Dans un autre domaine, nous en arrivons, nous chefs d’entreprise qui essayons d’améliorer les conditions de travail de nos collaborateurs, à nous excuser de cette attitude bienveillante en arguant que leur bien-être influe sur les résultats positifs de l’entreprise. Si c’est le cas tant mieux, mais moi, je ne le fais pas pour augmenter mes bénéfices. Je le fais parce que je trouve normal de travailler dans de bonnes conditions et que j’aime que l’ambiance soit agréable. J’ai envie de me sentir bien avec des gens qui se sentent bien. Ça me semble une motivation suffisante. Là encore, mon intérêt est humain avant d’être économique.
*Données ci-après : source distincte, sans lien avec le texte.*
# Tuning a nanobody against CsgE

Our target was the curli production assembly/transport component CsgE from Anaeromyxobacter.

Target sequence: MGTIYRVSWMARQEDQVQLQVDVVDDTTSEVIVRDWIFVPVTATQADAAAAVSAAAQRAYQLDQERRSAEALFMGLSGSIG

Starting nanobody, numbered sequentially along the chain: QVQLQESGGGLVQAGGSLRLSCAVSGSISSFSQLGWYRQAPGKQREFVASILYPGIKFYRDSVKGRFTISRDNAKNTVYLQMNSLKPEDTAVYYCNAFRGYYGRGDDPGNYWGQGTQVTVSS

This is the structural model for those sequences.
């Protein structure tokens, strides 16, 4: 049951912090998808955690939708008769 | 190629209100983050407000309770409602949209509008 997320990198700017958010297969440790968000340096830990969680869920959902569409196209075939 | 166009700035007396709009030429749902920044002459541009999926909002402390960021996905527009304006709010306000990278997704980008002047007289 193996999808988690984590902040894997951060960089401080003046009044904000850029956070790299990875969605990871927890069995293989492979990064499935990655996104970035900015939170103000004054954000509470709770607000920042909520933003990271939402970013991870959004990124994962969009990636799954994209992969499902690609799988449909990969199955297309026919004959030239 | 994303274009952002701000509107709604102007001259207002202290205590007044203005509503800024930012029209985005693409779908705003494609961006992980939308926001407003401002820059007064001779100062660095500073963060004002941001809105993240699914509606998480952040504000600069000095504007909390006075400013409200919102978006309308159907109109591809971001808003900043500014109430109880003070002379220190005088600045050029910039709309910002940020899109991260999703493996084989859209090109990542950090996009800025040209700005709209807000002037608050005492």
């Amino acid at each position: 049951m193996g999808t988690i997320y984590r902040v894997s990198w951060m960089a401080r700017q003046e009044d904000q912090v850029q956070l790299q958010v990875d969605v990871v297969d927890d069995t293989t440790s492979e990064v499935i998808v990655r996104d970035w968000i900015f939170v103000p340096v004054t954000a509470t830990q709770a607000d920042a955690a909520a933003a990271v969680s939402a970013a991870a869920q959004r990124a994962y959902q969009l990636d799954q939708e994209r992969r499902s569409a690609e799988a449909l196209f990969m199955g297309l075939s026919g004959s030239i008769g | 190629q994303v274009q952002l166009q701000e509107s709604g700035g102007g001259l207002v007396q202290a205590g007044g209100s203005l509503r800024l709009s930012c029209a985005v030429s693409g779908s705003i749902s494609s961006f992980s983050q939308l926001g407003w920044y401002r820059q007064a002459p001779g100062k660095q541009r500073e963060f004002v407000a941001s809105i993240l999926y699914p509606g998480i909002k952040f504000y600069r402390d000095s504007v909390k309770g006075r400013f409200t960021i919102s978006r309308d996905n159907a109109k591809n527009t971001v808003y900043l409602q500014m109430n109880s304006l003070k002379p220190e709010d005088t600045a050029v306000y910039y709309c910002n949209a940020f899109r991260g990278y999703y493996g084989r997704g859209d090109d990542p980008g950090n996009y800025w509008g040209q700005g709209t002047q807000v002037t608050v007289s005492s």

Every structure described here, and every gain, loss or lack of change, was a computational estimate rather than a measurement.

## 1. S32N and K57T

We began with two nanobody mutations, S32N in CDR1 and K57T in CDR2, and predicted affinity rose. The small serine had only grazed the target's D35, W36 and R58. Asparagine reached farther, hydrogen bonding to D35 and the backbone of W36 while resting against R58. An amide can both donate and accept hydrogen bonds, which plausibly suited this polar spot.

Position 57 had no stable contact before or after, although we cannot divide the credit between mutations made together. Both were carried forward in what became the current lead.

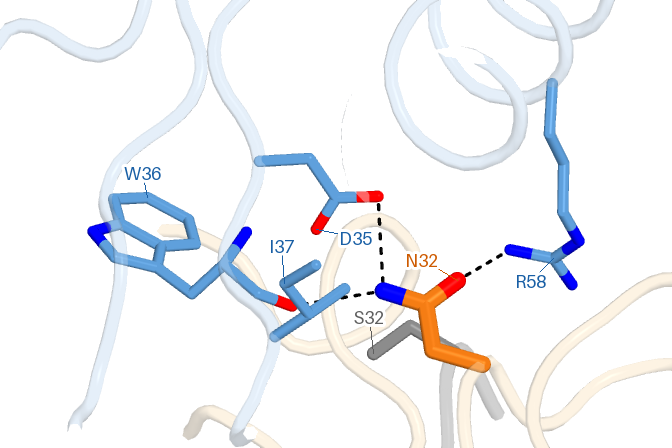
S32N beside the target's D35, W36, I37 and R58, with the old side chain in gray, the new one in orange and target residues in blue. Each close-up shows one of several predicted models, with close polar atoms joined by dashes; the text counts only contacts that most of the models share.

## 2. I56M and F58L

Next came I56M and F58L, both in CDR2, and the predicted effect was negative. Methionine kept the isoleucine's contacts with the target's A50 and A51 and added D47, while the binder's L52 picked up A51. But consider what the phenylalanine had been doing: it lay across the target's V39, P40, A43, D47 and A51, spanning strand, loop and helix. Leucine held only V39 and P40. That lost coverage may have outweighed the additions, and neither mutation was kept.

Où est également l’humain dans le débat actuel sur le nucléaire ? D’un côté, on ne parle que de facture énergétique, de coût en termes d’emplois. De l’autre, on chiffre la production des énergies renouvelables aussi en termes d’investissements et d’emplois. Les milliards répondent aux milliards. Mais le vrai problème est de savoir si nous prenons en toute conscience le risque d’un Fukushima français ou si nous voulons l’éviter. Dans ce dernier cas, ce doit être à l’économie de se plier à notre décision et non le contraire. Un choix de société ne peut se réduire à un choix économique.

Croissance

Je me méfie de la même façon de la montée du « capitalisme vert ». Car, après avoir été longtemps méprisée, l’écologie n’a pris son essor que parce qu’elle est apparue comme source nouvelle de rentabilité et de profit. Désormais, le billet vert, bien nommé, y trouve son compte. Mais je ne suis pas sûr que ces nouveaux adeptes d’une économie soi-disant repeinte aux couleurs de la nature se préoccupent plus du sort de la planète que de celui de leur portefeuille. La croissance verte, c’est toujours de la croissance et comment croître à l’infini sans épuiser nos ressources limitées ?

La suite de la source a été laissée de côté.